* **Problem details**
Give all of the data again exactly as written, omitting every image.

**** Extracted records

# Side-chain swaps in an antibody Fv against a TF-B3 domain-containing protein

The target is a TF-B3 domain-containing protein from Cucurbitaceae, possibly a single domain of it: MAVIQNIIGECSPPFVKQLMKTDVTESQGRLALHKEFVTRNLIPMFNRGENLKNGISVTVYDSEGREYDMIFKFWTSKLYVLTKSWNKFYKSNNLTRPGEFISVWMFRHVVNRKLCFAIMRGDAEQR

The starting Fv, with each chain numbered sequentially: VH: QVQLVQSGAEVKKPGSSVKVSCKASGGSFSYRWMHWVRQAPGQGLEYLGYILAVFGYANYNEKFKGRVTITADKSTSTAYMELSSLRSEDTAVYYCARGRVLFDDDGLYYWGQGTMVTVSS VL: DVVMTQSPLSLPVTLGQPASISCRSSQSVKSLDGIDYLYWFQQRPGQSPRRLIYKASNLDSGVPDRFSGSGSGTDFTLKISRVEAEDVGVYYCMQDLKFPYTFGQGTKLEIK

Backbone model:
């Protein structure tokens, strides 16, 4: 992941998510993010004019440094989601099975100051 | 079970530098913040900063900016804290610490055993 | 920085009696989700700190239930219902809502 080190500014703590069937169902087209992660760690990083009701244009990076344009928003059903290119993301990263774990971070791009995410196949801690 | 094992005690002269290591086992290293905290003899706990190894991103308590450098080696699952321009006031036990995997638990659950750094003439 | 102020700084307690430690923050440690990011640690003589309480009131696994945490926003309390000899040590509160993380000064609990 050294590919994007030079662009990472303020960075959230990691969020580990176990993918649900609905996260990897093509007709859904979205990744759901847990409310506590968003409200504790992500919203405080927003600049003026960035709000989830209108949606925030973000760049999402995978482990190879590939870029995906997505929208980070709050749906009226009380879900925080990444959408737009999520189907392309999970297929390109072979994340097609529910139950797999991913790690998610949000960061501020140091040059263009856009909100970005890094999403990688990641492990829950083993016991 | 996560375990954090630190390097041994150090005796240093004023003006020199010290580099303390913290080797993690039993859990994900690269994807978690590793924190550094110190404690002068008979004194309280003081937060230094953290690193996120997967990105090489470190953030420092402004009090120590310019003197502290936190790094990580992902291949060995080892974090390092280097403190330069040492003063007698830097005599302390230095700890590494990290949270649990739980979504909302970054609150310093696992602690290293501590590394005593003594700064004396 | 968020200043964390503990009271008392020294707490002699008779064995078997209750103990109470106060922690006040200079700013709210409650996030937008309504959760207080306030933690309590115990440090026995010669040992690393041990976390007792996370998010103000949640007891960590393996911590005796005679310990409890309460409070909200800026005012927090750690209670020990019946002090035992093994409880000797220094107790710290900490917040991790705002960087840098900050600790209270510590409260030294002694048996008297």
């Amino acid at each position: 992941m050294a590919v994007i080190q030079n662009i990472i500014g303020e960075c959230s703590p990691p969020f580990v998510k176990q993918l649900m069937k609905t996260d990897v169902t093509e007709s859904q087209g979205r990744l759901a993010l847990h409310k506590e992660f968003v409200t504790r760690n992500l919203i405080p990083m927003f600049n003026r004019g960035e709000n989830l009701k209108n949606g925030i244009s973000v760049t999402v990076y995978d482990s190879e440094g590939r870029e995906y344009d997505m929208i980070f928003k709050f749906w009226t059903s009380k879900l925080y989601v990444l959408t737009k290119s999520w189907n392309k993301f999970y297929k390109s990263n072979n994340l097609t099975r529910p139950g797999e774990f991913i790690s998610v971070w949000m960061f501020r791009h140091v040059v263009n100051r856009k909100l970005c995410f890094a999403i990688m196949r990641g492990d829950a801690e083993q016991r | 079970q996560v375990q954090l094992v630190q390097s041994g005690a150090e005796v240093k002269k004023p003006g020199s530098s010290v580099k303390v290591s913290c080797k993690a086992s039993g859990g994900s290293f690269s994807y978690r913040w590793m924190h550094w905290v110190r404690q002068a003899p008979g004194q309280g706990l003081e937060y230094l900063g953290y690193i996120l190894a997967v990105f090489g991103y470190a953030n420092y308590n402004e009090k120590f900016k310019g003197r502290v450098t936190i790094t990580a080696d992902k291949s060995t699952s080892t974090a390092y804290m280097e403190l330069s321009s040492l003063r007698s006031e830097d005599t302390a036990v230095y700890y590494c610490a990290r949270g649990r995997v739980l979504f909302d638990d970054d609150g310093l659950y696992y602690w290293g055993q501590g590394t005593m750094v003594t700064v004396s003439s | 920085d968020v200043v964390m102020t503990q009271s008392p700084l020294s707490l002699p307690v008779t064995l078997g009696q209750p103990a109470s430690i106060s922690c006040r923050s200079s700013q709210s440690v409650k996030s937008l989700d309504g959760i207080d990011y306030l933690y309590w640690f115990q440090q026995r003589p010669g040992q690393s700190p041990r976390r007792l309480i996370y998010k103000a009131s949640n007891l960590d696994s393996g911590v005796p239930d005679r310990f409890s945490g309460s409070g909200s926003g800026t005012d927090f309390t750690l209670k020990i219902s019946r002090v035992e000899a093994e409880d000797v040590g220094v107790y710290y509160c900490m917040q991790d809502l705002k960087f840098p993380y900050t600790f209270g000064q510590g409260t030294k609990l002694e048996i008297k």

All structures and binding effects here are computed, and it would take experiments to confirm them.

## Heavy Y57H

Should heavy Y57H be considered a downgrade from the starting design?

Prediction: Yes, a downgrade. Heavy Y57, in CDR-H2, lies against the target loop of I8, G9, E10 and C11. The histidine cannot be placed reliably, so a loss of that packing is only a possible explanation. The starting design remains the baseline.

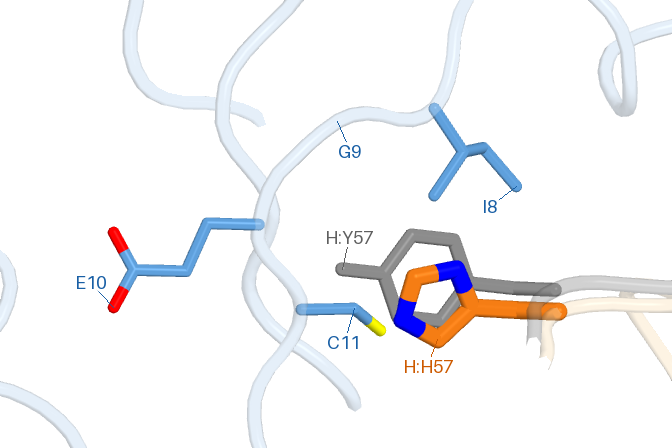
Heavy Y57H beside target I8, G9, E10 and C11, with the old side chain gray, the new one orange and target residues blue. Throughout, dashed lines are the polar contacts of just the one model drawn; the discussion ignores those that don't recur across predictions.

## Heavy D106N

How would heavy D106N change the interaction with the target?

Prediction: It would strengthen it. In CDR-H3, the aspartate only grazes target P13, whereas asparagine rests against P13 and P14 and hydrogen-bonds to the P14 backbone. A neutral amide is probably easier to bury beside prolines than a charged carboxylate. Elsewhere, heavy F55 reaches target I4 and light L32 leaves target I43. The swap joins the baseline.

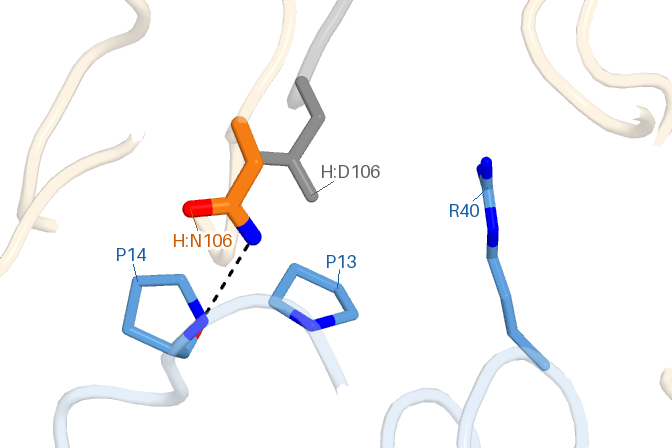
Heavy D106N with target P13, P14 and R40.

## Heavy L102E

********

* **Expected answer**
# Side-chain swaps in an antibody Fv against a TF-B3 domain-containing protein

The target is a TF-B3 domain-containing protein from Cucurbitaceae, possibly a single domain of it: MAVIQNIIGECSPPFVKQLMKTDVTESQGRLALHKEFVTRNLIPMFNRGENLKNGISVTVYDSEGREYDMIFKFWTSKLYVLTKSWNKFYKSNNLTRPGEFISVWMFRHVVNRKLCFAIMRGDAEQR

The starting Fv, with each chain numbered sequentially: VH: QVQLVQSGAEVKKPGSSVKVSCKASGGSFSYRWMHWVRQAPGQGLEYLGYILAVFGYANYNEKFKGRVTITADKSTSTAYMELSSLRSEDTAVYYCARGRVLFDDDGLYYWGQGTMVTVSS VL: DVVMTQSPLSLPVTLGQPASISCRSSQSVKSLDGIDYLYWFQQRPGQSPRRLIYKASNLDSGVPDRFSGSGSGTDFTLKISRVEAEDVGVYYCMQDLKFPYTFGQGTKLEIK

Backbone model:
């Protein structure tokens, strides 16, 4: 992941998510993010004019440094989601099975100051 | 079970530098913040900063900016804290610490055993 | 920085009696989700700190239930219902809502 080190500014703590069937169902087209992660760690990083009701244009990076344009928003059903290119993301990263774990971070791009995410196949801690 | 094992005690002269290591086992290293905290003899706990190894991103308590450098080696699952321009006031036990995997638990659950750094003439 | 102020700084307690430690923050440690990011640690003589309480009131696994945490926003309390000899040590509160993380000064609990 050294590919994007030079662009990472303020960075959230990691969020580990176990993918649900609905996260990897093509007709859904979205990744759901847990409310506590968003409200504790992500919203405080927003600049003026960035709000989830209108949606925030973000760049999402995978482990190879590939870029995906997505929208980070709050749906009226009380879900925080990444959408737009999520189907392309999970297929390109072979994340097609529910139950797999991913790690998610949000960061501020140091040059263009856009909100970005890094999403990688990641492990829950083993016991 | 996560375990954090630190390097041994150090005796240093004023003006020199010290580099303390913290080797993690039993859990994900690269994807978690590793924190550094110190404690002068008979004194309280003081937060230094953290690193996120997967990105090489470190953030420092402004009090120590310019003197502290936190790094990580992902291949060995080892974090390092280097403190330069040492003063007698830097005599302390230095700890590494990290949270649990739980979504909302970054609150310093696992602690290293501590590394005593003594700064004396 | 968020200043964390503990009271008392020294707490002699008779064995078997209750103990109470106060922690006040200079700013709210409650996030937008309504959760207080306030933690309590115990440090026995010669040992690393041990976390007792996370998010103000949640007891960590393996911590005796005679310990409890309460409070909200800026005012927090750690209670020990019946002090035992093994409880000797220094107790710290900490917040991790705002960087840098900050600790209270510590409260030294002694048996008297």
């Amino acid at each position: 992941m050294a590919v994007i080190q030079n662009i990472i500014g303020e960075c959230s703590p990691p969020f580990v998510k176990q993918l649900m069937k609905t996260d990897v169902t093509e007709s859904q087209g979205r990744l759901a993010l847990h409310k506590e992660f968003v409200t504790r760690n992500l919203i405080p990083m927003f600049n003026r004019g960035e709000n989830l009701k209108n949606g925030i244009s973000v760049t999402v990076y995978d482990s190879e440094g590939r870029e995906y344009d997505m929208i980070f928003k709050f749906w009226t059903s009380k879900l925080y989601v990444l959408t737009k290119s999520w189907n392309k993301f999970y297929k390109s990263n072979n994340l097609t099975r529910p139950g797999e774990f991913i790690s998610v971070w949000m960061f501020r791009h140091v040059v263009n100051r856009k909100l970005c995410f890094a999403i990688m196949r990641g492990d829950a801690e083993q016991r | 079970q996560v375990q954090l094992v630190q390097s041994g005690a150090e005796v240093k002269k004023p003006g020199s530098s010290v580099k303390v290591s913290c080797k993690a086992s039993g859990g994900s290293f690269s994807y978690r913040w590793m924190h550094w905290v110190r404690q002068a003899p008979g004194q309280g706990l003081e937060y230094l900063g953290y690193i996120l190894a997967v990105f090489g991103y470190a953030n420092y308590n402004e009090k120590f900016k310019g003197r502290v450098t936190i790094t990580a080696d992902k291949s060995t699952s080892t974090a390092y804290m280097e403190l330069s321009s040492l003063r007698s006031e830097d005599t302390a036990v230095y700890y590494c610490a990290r949270g649990r995997v739980l979504f909302d638990d970054d609150g310093l659950y696992y602690w290293g055993q501590g590394t005593m750094v003594t700064v004396s003439s | 920085d968020v200043v964390m102020t503990q009271s008392p700084l020294s707490l002699p307690v008779t064995l078997g009696q209750p103990a109470s430690i106060s922690c006040r923050s200079s700013q709210s440690v409650k996030s937008l989700d309504g959760i207080d990011y306030l933690y309590w640690f115990q440090q026995r003589p010669g040992q690393s700190p041990r976390r007792l309480i996370y998010k103000a009131s949640n007891l960590d696994s393996g911590v005796p239930d005679r310990f409890s945490g309460s409070g909200s926003g800026t005012d927090f309390t750690l209670k020990i219902s019946r002090v035992e000899a093994e409880d000797v040590g220094v107790y710290y509160c900490m917040q991790d809502l705002k960087f840098p993380y900050t600790f209270g000064q510590g409260t030294k609990l002694e048996i008297k």

All structures and binding effects here are computed, and it would take experiments to confirm them.

## Heavy Y57H

Should heavy Y57H be considered a downgrade from the starting design?

Prediction: Yes, a downgrade. Heavy Y57, in CDR-H2, lies against the target loop of I8, G9, E10 and C11. The histidine cannot be placed reliably, so a loss of that packing is only a possible explanation. The starting design remains the baseline.

Heavy Y57H beside target I8, G9, E10 and C11, with the old side chain gray, the new one orange and target residues blue. Throughout, dashed lines are the polar contacts of just the one model drawn; the discussion ignores those that don't recur across predictions.

## Heavy D106N

How would heavy D106N change the interaction with the target?

Prediction: It would strengthen it. In CDR-H3, the aspartate only grazes target P13, whereas asparagine rests against P13 and P14 and hydrogen-bonds to the P14 backbone. A neutral amide is probably easier to bury beside prolines than a charged carboxylate. Elsewhere, heavy F55 reaches target I4 and light L32 leaves target I43. The swap joins the baseline.

Heavy D106N with target P13, P14 and R40.

## Heavy L102E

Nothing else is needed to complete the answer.